DATA TO PROCESS:

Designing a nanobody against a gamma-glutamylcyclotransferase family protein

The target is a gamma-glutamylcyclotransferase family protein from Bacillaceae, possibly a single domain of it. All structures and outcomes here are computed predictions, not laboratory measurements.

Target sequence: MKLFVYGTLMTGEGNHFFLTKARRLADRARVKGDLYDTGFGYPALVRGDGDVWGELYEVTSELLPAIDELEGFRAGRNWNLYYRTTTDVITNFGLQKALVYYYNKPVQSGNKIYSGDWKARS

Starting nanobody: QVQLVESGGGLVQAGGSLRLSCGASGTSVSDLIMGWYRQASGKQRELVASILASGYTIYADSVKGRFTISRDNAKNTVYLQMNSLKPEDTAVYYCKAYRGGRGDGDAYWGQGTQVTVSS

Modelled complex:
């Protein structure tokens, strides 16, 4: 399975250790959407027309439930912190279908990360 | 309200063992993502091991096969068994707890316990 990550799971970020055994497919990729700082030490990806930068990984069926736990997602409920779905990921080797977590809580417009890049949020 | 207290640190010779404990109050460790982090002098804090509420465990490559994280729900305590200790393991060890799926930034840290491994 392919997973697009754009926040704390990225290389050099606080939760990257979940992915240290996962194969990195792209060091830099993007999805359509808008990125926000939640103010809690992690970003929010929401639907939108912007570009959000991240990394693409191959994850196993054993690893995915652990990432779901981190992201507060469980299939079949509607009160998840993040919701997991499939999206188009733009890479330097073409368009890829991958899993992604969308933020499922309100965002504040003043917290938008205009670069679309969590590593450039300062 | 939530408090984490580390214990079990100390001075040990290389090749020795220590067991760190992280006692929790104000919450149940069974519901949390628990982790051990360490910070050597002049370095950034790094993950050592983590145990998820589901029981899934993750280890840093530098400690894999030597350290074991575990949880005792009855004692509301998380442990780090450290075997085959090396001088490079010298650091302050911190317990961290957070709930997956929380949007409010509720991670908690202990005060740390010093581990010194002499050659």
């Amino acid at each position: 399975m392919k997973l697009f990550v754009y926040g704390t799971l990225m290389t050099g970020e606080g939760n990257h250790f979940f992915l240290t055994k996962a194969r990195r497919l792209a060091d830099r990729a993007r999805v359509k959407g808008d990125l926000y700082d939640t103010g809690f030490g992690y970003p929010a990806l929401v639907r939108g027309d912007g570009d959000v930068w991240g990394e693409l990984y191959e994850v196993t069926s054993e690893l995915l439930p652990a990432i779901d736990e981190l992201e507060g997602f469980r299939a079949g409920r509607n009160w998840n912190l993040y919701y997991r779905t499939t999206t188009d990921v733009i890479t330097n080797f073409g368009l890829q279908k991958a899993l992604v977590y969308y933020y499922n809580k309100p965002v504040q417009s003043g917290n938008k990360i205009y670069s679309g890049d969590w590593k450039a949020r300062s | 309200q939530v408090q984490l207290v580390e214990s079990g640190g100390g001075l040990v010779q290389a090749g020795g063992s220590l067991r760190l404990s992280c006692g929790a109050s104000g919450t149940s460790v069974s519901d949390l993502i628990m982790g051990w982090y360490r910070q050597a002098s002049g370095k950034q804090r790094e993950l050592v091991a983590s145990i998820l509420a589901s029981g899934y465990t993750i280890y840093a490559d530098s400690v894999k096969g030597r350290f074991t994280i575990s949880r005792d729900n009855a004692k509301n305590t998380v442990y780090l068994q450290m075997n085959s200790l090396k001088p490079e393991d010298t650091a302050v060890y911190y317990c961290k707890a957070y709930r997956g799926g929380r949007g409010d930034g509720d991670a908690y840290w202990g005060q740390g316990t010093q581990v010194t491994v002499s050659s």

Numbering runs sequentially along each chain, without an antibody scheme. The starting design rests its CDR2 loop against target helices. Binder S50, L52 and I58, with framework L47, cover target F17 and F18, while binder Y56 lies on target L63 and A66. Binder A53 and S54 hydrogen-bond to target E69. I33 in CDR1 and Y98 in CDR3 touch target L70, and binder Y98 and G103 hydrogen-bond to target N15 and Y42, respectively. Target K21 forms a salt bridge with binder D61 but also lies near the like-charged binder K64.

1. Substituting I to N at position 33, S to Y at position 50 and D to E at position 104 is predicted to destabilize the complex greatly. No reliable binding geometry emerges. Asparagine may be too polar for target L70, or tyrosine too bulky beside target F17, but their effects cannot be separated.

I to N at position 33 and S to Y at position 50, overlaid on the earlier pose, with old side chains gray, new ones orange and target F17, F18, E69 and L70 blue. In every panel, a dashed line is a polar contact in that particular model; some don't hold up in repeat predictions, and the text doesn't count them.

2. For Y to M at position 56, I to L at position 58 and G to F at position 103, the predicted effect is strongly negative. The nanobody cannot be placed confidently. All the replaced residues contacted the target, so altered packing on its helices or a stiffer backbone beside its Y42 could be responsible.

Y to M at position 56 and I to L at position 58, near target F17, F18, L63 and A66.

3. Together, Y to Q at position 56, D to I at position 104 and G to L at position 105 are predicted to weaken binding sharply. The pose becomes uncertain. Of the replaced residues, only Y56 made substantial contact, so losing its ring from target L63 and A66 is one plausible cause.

YOUR ASSIGNMENT:
Begin with the line that contains "2. For Y to" and quote each line after it exactly, stopping after the last line of the data.

EXPECTED OUTPUT:
2. For Y to M at position 56, I to L at position 58 and G to F at position 103, the predicted effect is strongly negative. The nanobody cannot be placed confidently. All the replaced residues contacted the target, so altered packing on its helices or a stiffer backbone beside its Y42 could be responsible.

Y to M at position 56 and I to L at position 58, near target F17, F18, L63 and A66.

3. Together, Y to Q at position 56, D to I at position 104 and G to L at position 105 are predicted to weaken binding sharply. The pose becomes uncertain. Of the replaced residues, only Y56 made substantial contact, so losing its ring from target L63 and A66 is one plausible cause.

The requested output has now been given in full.